С этими словами, я распоясался и, скинув с себя кафтан, протянул его просиявшему молодому человеку.

– А кто такой, этот Барлоу? – поинтересовалась Катарина, когда обрадованный царской наградой стольник вышел.

– Когда я только занял трон, этот человек представлял при мне интересы Московской компании, а в последствии занял пост главы одного из её филиалов.

– Вы вели с ним дела?

– Скорее, через него. Я тогда крайне нуждался в средствах, так что англичане получили очень большие привилегии.

– Насколько большие?

– Самое подходящее определение – неприлично большие.

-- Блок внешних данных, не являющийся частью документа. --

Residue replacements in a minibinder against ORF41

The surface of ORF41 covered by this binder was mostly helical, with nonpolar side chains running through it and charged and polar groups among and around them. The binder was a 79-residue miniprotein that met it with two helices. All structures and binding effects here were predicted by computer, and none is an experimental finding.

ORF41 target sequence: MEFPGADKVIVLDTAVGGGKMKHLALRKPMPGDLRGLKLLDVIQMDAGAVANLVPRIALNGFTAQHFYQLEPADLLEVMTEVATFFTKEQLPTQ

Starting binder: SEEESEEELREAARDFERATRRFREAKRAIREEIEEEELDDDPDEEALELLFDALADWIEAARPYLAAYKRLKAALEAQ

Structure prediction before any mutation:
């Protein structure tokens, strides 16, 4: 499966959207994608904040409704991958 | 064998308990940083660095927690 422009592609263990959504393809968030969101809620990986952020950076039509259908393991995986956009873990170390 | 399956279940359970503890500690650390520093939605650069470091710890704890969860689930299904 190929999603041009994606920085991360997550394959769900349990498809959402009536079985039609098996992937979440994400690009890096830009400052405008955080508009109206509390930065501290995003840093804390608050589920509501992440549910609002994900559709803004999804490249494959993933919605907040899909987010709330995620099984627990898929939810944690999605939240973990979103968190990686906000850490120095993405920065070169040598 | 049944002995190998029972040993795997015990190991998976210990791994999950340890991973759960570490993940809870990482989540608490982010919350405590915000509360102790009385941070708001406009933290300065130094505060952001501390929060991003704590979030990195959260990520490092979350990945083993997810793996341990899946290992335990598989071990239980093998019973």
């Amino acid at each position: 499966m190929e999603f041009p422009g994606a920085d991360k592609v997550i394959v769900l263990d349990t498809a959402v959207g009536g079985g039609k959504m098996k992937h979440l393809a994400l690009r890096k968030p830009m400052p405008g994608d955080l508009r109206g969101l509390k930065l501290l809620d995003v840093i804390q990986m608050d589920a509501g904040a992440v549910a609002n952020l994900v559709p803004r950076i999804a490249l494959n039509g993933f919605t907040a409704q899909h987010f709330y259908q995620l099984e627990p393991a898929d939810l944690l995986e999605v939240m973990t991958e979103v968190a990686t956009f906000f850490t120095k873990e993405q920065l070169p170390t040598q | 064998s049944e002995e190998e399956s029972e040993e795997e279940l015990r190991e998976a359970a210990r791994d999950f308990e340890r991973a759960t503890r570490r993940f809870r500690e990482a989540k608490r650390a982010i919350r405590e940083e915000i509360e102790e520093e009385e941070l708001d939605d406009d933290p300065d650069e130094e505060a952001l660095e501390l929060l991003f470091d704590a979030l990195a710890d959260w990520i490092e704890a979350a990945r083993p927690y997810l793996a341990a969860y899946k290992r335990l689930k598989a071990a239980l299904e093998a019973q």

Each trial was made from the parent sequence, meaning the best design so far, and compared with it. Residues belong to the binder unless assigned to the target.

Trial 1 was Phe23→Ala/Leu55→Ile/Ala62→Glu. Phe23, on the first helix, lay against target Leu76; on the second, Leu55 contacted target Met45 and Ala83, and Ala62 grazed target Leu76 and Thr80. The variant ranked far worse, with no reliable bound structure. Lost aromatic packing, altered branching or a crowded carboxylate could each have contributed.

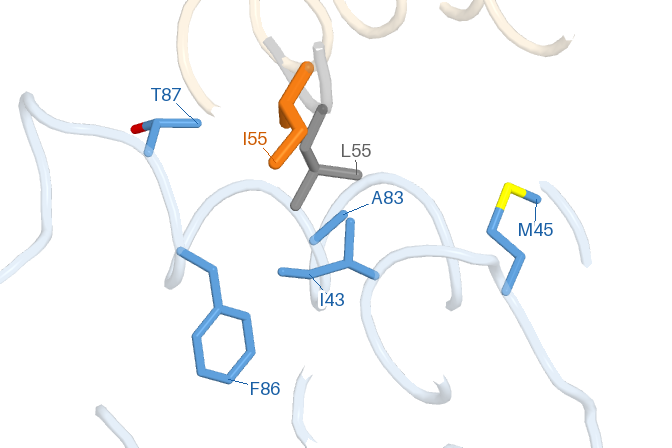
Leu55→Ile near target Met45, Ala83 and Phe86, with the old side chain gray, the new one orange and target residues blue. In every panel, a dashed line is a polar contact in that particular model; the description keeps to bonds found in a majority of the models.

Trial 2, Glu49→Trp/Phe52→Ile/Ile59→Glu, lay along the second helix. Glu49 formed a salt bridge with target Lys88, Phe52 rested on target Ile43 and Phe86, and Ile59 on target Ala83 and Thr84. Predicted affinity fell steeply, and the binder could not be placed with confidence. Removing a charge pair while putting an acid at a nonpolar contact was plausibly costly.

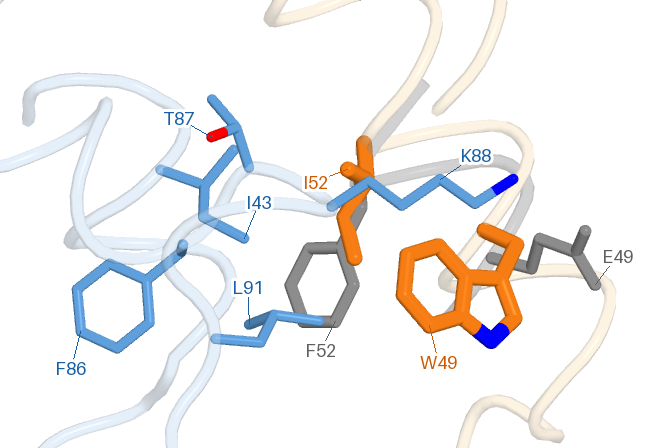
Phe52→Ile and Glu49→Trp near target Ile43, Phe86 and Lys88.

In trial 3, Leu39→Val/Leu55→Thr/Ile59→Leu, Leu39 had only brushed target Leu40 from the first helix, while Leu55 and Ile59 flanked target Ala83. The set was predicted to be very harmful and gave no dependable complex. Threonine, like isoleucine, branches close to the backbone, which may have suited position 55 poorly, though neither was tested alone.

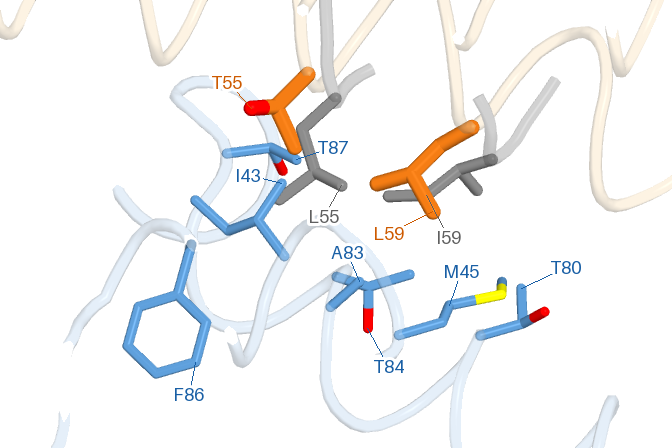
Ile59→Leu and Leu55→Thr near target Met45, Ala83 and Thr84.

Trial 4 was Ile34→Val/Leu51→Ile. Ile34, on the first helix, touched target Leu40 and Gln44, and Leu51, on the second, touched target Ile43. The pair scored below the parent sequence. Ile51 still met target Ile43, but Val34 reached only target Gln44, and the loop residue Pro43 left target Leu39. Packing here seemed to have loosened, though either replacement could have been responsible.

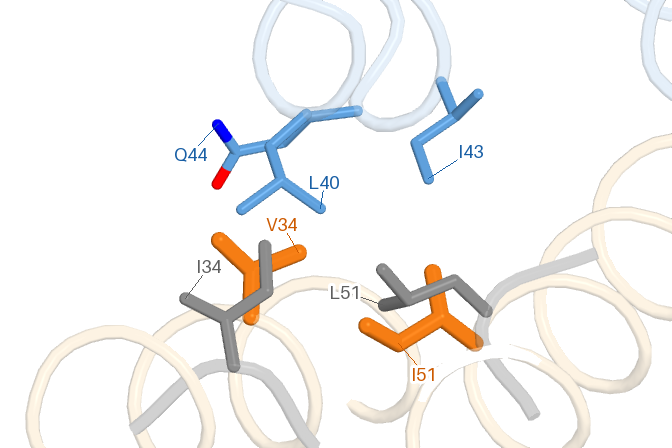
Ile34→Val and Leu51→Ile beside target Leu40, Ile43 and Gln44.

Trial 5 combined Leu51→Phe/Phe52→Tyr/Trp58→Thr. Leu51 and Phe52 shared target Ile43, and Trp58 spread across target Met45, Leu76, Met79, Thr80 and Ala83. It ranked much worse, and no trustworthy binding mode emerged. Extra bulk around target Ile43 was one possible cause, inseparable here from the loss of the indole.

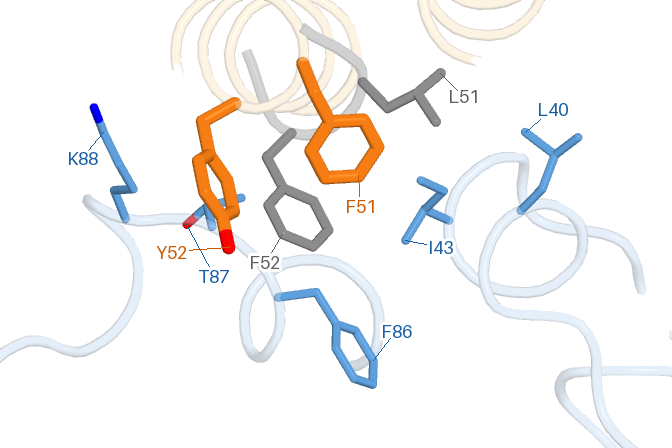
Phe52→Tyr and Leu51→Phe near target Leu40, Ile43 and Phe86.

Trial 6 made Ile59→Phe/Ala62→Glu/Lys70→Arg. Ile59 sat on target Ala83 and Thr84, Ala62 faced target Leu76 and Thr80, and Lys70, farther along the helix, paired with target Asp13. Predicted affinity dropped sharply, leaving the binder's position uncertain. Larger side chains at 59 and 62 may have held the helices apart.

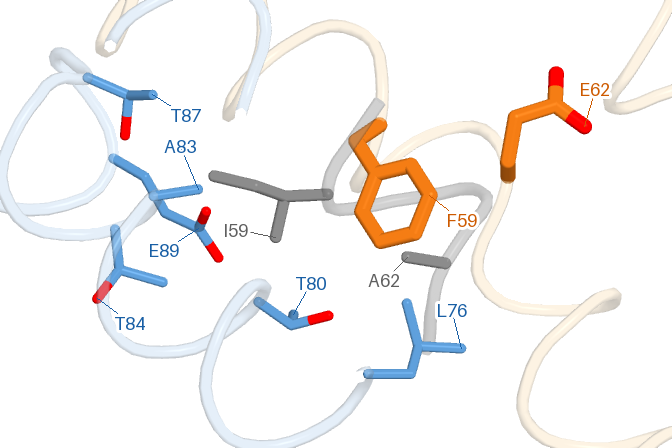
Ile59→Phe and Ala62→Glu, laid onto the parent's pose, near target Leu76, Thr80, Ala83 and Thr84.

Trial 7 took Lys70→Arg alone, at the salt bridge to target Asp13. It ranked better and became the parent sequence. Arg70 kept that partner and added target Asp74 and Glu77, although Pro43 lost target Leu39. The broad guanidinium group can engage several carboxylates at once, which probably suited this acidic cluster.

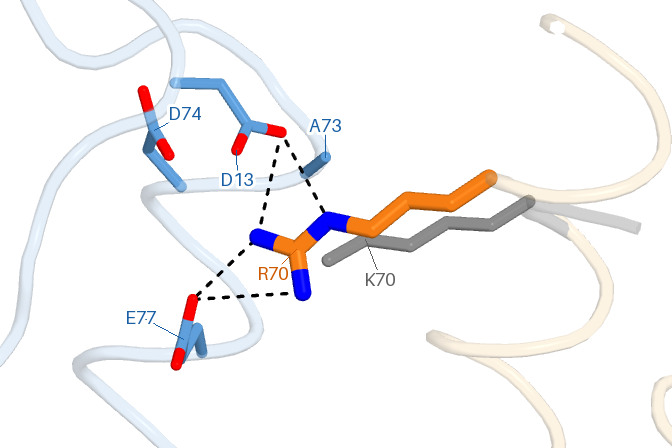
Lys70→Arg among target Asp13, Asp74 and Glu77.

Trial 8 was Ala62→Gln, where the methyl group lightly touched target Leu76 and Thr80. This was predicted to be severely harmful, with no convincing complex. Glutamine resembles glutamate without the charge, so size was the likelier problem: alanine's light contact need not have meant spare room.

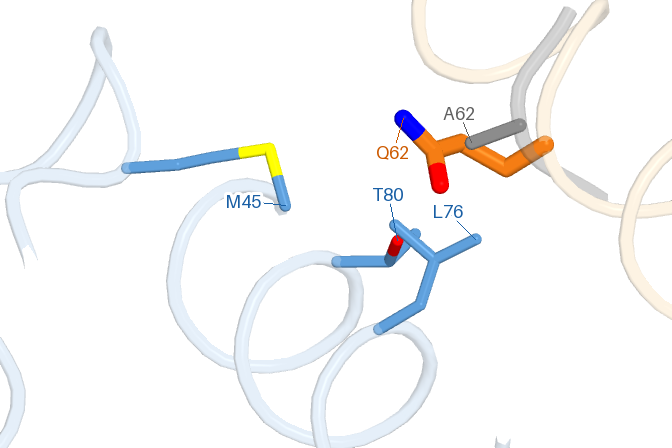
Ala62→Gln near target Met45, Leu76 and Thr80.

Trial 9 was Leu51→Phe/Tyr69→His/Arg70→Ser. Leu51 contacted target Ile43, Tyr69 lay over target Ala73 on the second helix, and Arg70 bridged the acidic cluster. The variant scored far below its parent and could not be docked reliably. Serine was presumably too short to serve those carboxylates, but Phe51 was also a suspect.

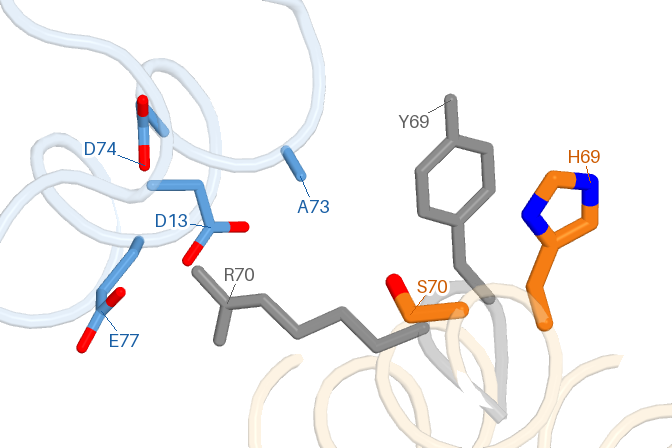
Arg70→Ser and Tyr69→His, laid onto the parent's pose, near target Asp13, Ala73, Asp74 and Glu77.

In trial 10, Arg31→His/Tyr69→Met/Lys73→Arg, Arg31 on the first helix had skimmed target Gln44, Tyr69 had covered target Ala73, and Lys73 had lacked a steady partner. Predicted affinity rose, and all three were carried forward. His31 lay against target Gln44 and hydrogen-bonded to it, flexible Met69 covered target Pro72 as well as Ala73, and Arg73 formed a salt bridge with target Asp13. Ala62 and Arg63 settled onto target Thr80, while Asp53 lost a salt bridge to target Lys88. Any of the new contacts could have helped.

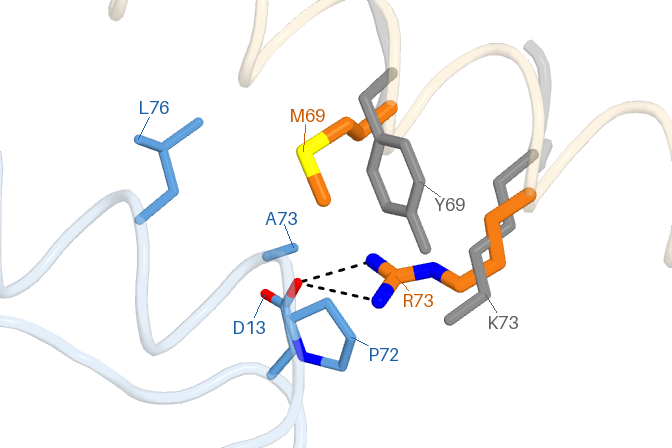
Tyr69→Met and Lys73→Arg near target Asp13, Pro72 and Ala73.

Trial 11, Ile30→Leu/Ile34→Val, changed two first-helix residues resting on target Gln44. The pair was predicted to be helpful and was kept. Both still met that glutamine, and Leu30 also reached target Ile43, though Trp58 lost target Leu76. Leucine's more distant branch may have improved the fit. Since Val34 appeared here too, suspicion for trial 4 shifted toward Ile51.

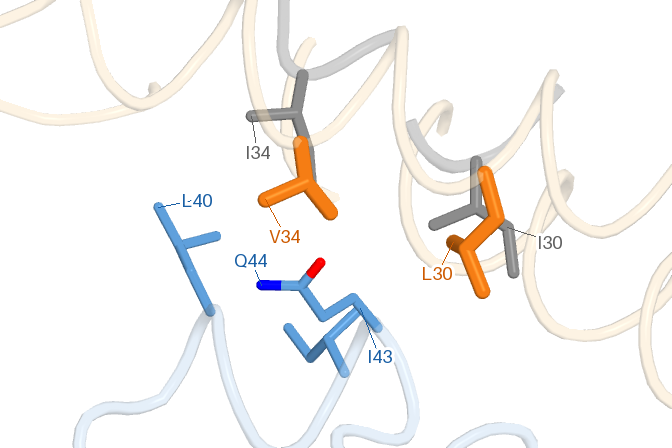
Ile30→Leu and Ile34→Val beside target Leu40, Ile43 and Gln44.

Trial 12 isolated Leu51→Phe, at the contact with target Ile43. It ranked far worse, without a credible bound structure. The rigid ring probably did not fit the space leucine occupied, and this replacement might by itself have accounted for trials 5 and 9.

– И как же вы согласились на это?

– Выбор был откровенно невелик. Густаву Адольфу, если помните, поначалу не слишком понравилось мое избрание, так что на его помощь я рассчитывать не мог. Получить средства из наших земель, также не представлялось возможным. Пришлось соглашаться. Тем более что финансирование это началось ещё когда Ополчение только собиралось. Так что, я, Ваше Величество, всего лишь признал уже существовавшую реальность.

– Такое случается, – кивнула Катарина, очевидно, забывшая, что в те времена также отказала мне в выплатах, на которые я имел право по брачному контракту. – Но что мы предпримем?

– Пока ничего. Летом можно будет послать в Мангазею сильный отряд, во главе с опытным воеводой и устроить ревизию. Но, самое главное, нужен флот. А его у нас нет!